Problem => I'd like the listing below copied exactly, with the images left out.
........
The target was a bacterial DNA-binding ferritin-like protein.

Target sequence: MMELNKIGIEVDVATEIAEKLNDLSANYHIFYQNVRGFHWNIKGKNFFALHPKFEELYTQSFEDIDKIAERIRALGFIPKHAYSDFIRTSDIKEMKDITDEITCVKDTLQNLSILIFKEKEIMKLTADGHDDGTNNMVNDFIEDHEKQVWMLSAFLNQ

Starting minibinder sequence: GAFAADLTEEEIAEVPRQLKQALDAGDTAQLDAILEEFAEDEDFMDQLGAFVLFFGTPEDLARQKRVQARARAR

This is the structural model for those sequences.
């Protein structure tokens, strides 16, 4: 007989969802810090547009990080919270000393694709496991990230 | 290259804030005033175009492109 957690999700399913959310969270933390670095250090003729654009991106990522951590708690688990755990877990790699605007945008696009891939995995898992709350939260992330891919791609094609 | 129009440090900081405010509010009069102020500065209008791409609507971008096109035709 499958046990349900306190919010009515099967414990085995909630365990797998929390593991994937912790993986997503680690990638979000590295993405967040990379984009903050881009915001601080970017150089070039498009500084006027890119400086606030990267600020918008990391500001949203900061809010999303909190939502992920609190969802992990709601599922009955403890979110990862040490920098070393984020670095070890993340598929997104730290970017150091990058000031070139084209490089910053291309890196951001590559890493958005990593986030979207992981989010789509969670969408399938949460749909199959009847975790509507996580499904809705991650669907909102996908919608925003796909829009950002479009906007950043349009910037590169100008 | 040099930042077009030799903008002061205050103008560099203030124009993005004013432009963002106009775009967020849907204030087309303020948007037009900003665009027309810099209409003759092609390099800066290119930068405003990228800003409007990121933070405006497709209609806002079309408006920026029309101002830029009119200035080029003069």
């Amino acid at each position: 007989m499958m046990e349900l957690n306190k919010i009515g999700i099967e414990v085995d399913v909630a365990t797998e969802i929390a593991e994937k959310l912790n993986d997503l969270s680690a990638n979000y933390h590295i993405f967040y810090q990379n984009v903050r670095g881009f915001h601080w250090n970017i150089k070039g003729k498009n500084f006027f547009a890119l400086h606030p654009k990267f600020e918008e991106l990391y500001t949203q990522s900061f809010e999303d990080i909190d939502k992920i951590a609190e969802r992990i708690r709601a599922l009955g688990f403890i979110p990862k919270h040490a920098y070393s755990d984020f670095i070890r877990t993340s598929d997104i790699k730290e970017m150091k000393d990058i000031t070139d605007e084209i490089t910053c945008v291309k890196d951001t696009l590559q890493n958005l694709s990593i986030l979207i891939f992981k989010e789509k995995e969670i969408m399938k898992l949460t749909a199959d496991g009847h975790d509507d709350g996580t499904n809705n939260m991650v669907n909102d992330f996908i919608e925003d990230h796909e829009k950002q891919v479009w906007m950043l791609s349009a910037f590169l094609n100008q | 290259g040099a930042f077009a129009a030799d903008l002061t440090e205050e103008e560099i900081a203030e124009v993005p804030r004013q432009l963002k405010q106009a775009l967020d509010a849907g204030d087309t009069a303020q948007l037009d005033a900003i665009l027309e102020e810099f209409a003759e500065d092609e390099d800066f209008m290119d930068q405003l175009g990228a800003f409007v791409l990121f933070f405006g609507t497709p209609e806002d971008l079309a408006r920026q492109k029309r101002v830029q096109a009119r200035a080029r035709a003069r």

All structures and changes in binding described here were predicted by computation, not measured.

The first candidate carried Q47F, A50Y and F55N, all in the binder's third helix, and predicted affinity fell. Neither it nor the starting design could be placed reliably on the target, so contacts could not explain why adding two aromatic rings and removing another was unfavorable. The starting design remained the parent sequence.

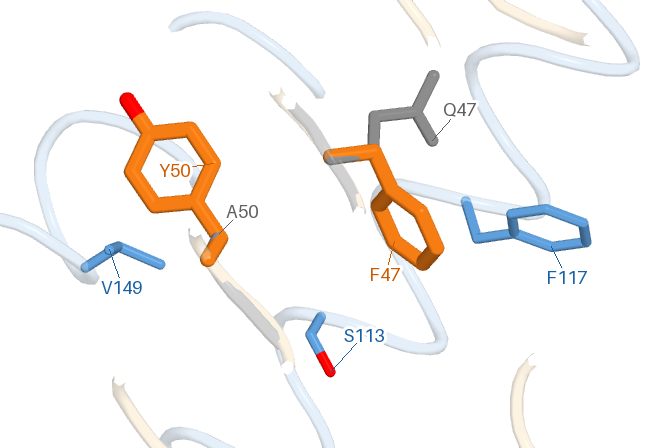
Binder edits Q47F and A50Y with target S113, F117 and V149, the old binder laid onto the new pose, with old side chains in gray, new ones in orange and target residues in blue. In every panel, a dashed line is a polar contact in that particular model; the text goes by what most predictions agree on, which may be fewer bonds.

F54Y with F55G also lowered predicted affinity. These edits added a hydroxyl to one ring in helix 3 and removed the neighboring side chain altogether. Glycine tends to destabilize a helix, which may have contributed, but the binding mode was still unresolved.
........
Output =>
The target was a bacterial DNA-binding ferritin-like protein.

Target sequence: MMELNKIGIEVDVATEIAEKLNDLSANYHIFYQNVRGFHWNIKGKNFFALHPKFEELYTQSFEDIDKIAERIRALGFIPKHAYSDFIRTSDIKEMKDITDEITCVKDTLQNLSILIFKEKEIMKLTADGHDDGTNNMVNDFIEDHEKQVWMLSAFLNQ

Starting minibinder sequence: GAFAADLTEEEIAEVPRQLKQALDAGDTAQLDAILEEFAEDEDFMDQLGAFVLFFGTPEDLARQKRVQARARAR

This is the structural model for those sequences.
């Protein structure tokens, strides 16, 4: 007989969802810090547009990080919270000393694709496991990230 | 290259804030005033175009492109 957690999700399913959310969270933390670095250090003729654009991106990522951590708690688990755990877990790699605007945008696009891939995995898992709350939260992330891919791609094609 | 129009440090900081405010509010009069102020500065209008791409609507971008096109035709 499958046990349900306190919010009515099967414990085995909630365990797998929390593991994937912790993986997503680690990638979000590295993405967040990379984009903050881009915001601080970017150089070039498009500084006027890119400086606030990267600020918008990391500001949203900061809010999303909190939502992920609190969802992990709601599922009955403890979110990862040490920098070393984020670095070890993340598929997104730290970017150091990058000031070139084209490089910053291309890196951001590559890493958005990593986030979207992981989010789509969670969408399938949460749909199959009847975790509507996580499904809705991650669907909102996908919608925003796909829009950002479009906007950043349009910037590169100008 | 040099930042077009030799903008002061205050103008560099203030124009993005004013432009963002106009775009967020849907204030087309303020948007037009900003665009027309810099209409003759092609390099800066290119930068405003990228800003409007990121933070405006497709209609806002079309408006920026029309101002830029009119200035080029003069």
């Amino acid at each position: 007989m499958m046990e349900l957690n306190k919010i009515g999700i099967e414990v085995d399913v909630a365990t797998e969802i929390a593991e994937k959310l912790n993986d997503l969270s680690a990638n979000y933390h590295i993405f967040y810090q990379n984009v903050r670095g881009f915001h601080w250090n970017i150089k070039g003729k498009n500084f006027f547009a890119l400086h606030p654009k990267f600020e918008e991106l990391y500001t949203q990522s900061f809010e999303d990080i909190d939502k992920i951590a609190e969802r992990i708690r709601a599922l009955g688990f403890i979110p990862k919270h040490a920098y070393s755990d984020f670095i070890r877990t993340s598929d997104i790699k730290e970017m150091k000393d990058i000031t070139d605007e084209i490089t910053c945008v291309k890196d951001t696009l590559q890493n958005l694709s990593i986030l979207i891939f992981k989010e789509k995995e969670i969408m399938k898992l949460t749909a199959d496991g009847h975790d509507d709350g996580t499904n809705n939260m991650v669907n909102d992330f996908i919608e925003d990230h796909e829009k950002q891919v479009w906007m950043l791609s349009a910037f590169l094609n100008q | 290259g040099a930042f077009a129009a030799d903008l002061t440090e205050e103008e560099i900081a203030e124009v993005p804030r004013q432009l963002k405010q106009a775009l967020d509010a849907g204030d087309t009069a303020q948007l037009d005033a900003i665009l027309e102020e810099f209409a003759e500065d092609e390099d800066f209008m290119d930068q405003l175009g990228a800003f409007v791409l990121f933070f405006g609507t497709p209609e806002d971008l079309a408006r920026q492109k029309r101002v830029q096109a009119r200035a080029r035709a003069r």

All structures and changes in binding described here were predicted by computation, not measured.

The first candidate carried Q47F, A50Y and F55N, all in the binder's third helix, and predicted affinity fell. Neither it nor the starting design could be placed reliably on the target, so contacts could not explain why adding two aromatic rings and removing another was unfavorable. The starting design remained the parent sequence.

Binder edits Q47F and A50Y with target S113, F117 and V149, the old binder laid onto the new pose, with old side chains in gray, new ones in orange and target residues in blue. In every panel, a dashed line is a polar contact in that particular model; the text goes by what most predictions agree on, which may be fewer bonds.

F54Y with F55G also lowered predicted affinity. These edits added a hydroxyl to one ring in helix 3 and removed the neighboring side chain altogether. Glycine tends to destabilize a helix, which may have contributed, but the binding mode was still unresolved.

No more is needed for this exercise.